▶ **Work to be completed**:
Please show each line of the listing where "about" is present.

▶ **Study material**:
==============================
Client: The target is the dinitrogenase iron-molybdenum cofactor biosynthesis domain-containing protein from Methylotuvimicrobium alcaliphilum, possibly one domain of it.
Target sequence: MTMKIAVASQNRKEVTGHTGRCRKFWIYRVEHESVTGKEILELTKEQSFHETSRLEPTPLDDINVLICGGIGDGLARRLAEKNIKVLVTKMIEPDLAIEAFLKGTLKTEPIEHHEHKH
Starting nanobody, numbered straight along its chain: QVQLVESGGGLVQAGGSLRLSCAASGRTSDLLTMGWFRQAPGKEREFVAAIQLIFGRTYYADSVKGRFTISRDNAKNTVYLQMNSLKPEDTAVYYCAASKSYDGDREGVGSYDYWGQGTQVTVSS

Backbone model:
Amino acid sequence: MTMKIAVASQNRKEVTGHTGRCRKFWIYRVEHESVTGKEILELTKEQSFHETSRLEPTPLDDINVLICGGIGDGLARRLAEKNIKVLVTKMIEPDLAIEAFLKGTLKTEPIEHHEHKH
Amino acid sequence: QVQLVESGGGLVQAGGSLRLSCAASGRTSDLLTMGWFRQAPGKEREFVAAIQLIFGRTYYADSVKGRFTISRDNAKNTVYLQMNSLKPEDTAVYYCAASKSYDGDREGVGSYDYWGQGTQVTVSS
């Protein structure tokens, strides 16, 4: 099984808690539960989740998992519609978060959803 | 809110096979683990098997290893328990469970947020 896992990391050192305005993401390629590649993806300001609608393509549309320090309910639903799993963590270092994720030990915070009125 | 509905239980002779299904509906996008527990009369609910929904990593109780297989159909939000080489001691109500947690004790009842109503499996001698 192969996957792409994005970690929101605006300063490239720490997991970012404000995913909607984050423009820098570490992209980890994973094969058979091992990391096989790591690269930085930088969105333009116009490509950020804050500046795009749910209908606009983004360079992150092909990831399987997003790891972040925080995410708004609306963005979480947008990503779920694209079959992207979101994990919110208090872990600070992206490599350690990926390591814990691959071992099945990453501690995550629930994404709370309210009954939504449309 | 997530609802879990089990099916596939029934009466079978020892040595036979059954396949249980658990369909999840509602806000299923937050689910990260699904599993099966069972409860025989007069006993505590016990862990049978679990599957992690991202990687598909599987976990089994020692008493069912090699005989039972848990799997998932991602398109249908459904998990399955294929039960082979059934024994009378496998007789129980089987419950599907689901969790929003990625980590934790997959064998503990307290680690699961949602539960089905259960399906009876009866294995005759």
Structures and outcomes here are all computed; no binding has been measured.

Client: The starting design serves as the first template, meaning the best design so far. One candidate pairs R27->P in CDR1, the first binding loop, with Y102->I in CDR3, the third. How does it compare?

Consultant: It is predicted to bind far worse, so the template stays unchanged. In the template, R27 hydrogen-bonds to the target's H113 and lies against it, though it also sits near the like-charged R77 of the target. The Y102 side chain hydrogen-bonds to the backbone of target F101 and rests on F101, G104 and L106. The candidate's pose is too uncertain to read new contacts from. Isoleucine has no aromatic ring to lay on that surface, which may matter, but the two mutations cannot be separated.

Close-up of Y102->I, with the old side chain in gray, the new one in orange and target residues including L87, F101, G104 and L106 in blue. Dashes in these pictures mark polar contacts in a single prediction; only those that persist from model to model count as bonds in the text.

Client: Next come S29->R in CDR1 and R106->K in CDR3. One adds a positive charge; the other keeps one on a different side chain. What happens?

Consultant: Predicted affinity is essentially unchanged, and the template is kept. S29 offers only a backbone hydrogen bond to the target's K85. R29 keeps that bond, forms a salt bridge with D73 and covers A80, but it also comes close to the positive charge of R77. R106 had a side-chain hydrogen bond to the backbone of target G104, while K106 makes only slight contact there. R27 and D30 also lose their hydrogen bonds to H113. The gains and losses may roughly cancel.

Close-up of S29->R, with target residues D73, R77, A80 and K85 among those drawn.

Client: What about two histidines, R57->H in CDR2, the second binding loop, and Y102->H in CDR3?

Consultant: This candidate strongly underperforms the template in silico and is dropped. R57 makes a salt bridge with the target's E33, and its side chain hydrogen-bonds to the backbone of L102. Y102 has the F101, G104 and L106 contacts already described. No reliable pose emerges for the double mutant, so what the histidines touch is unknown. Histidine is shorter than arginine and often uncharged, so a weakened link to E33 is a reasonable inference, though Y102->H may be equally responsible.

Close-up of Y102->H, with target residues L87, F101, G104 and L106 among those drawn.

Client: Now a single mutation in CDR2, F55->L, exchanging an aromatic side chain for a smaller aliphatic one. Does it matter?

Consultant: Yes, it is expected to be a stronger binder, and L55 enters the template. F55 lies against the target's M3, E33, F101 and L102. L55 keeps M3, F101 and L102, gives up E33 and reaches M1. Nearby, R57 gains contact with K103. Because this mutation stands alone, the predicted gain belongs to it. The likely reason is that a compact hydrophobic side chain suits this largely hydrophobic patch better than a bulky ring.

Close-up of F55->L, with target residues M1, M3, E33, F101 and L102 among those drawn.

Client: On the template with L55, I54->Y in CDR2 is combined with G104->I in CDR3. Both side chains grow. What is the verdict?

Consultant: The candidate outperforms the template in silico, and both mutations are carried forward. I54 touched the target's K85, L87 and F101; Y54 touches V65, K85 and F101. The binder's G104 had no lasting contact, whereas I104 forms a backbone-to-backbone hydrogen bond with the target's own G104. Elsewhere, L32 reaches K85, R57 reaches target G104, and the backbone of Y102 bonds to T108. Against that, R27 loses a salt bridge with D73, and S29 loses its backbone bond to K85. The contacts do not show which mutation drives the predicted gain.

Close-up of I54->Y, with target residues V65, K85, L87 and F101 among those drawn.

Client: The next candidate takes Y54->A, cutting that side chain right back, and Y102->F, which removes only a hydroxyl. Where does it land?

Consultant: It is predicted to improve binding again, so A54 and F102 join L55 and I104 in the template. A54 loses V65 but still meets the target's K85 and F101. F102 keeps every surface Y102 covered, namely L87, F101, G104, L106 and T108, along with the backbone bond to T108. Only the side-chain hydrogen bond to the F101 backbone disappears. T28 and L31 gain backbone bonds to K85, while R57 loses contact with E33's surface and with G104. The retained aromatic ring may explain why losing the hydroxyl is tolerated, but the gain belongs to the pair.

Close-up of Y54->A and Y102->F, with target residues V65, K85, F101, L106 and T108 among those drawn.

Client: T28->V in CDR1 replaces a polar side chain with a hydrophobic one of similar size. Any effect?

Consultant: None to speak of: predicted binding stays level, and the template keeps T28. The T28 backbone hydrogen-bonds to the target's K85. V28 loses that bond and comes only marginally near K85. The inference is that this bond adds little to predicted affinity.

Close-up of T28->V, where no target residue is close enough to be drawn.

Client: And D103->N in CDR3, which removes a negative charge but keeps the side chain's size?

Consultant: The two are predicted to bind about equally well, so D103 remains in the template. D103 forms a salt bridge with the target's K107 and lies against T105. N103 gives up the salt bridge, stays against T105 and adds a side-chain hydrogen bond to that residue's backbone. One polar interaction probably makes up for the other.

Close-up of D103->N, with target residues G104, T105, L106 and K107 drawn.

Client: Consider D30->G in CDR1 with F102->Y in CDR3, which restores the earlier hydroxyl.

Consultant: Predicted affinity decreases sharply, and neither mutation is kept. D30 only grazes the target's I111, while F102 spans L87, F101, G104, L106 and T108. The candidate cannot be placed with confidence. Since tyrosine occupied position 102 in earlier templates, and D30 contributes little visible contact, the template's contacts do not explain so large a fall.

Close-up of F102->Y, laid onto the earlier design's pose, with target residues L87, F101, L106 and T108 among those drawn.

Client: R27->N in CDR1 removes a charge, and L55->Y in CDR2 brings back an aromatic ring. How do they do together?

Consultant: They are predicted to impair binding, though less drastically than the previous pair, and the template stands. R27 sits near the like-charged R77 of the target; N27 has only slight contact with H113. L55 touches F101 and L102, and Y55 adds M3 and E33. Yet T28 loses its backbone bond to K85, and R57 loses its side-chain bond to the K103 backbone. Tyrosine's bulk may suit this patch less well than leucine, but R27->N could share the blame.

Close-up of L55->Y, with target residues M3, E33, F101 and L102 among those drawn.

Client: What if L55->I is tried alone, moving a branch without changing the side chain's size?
==============================
▶ **Answer section**:
Client: What about two histidines, R57->H in CDR2, the second binding loop, and Y102->H in CDR3?
Consultant: The two are predicted to bind about equally well, so D103 remains in the template. D103 forms a salt bridge with the target's K107 and lies against T105. N103 gives up the salt bridge, stays against T105 and adds a side-chain hydrogen bond to that residue's backbone. One polar interaction probably makes up for the other.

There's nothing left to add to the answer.